> **YOUR TASK**: In the records below, find the line that contains "Starting nanobody (VHH)" and the line that contains "A model of the", then retype exactly those two lines and every line between them.

SUPPLIED DATA Block Start

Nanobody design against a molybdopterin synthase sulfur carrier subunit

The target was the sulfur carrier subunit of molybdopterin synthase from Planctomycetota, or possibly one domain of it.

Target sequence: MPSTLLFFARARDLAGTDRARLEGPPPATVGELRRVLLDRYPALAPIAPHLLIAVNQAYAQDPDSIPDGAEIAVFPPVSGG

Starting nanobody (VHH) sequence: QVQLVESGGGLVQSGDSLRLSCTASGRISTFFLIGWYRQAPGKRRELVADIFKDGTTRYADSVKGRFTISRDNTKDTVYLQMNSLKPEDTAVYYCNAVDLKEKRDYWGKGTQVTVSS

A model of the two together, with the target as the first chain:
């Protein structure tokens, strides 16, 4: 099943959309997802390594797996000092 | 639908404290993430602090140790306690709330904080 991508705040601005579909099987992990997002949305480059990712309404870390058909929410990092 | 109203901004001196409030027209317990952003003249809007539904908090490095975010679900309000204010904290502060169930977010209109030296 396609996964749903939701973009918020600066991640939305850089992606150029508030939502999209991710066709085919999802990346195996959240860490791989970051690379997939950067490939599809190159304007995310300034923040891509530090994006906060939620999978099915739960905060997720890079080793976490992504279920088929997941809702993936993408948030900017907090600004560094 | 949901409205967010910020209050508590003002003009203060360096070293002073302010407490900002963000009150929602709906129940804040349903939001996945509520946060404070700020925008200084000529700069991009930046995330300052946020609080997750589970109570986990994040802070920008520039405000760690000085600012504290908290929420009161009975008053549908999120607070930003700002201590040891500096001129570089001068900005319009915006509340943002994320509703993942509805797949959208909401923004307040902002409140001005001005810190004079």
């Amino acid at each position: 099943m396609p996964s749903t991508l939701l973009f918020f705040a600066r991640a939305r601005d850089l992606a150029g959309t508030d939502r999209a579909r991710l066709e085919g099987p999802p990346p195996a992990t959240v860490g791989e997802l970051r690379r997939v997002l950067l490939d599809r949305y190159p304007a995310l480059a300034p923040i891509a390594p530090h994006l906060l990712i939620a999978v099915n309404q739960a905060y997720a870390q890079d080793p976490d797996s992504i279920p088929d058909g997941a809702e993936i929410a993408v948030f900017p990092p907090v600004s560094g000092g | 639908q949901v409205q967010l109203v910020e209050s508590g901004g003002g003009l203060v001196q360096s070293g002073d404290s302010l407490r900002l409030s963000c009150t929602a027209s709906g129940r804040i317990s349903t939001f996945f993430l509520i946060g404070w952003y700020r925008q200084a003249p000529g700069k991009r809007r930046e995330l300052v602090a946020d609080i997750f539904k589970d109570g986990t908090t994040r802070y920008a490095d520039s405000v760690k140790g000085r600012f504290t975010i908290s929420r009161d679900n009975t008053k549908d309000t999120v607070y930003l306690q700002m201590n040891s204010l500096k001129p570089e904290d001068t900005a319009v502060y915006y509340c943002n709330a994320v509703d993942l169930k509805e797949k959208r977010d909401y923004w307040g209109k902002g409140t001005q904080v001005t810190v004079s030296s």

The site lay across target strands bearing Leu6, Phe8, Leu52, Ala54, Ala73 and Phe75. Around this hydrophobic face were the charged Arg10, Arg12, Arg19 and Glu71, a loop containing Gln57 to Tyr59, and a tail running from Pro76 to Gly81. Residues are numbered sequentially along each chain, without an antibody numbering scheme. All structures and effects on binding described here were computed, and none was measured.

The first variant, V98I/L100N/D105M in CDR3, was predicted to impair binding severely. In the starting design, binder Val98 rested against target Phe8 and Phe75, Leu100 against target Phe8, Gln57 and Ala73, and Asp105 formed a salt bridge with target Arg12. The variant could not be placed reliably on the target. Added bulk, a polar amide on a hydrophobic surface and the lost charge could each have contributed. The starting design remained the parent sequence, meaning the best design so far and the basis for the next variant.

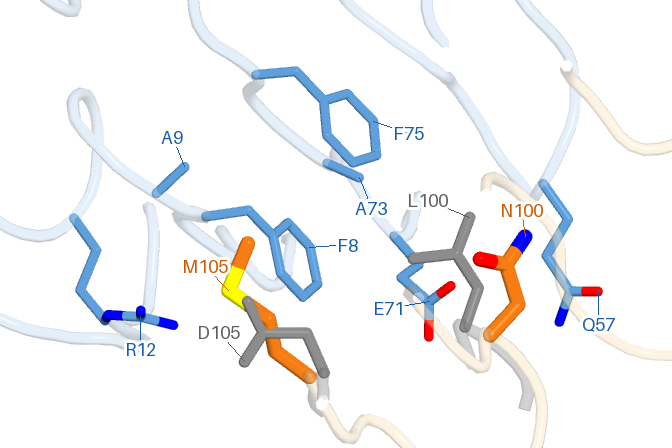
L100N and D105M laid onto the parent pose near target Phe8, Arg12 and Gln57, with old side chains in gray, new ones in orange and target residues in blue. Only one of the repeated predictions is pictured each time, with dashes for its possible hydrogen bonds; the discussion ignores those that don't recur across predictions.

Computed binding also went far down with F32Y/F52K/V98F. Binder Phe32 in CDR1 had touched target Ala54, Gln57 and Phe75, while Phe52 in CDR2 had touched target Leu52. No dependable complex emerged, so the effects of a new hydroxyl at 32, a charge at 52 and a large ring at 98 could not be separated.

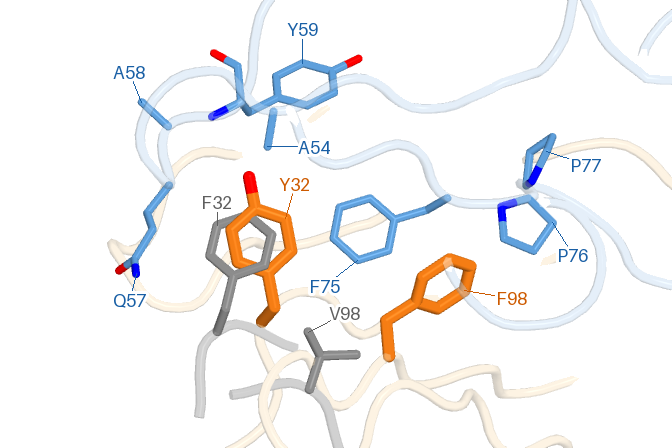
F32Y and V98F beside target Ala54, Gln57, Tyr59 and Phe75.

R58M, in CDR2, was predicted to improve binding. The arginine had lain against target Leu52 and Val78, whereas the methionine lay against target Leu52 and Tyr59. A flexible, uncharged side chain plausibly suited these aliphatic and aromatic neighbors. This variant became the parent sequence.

SUPPLIED DATA Block End

> **RESPONSE**:
Starting nanobody (VHH) sequence: QVQLVESGGGLVQSGDSLRLSCTASGRISTFFLIGWYRQAPGKRRELVADIFKDGTTRYADSVKGRFTISRDNTKDTVYLQMNSLKPEDTAVYYCNAVDLKEKRDYWGKGTQVTVSS

A model of the two together, with the target as the first chain:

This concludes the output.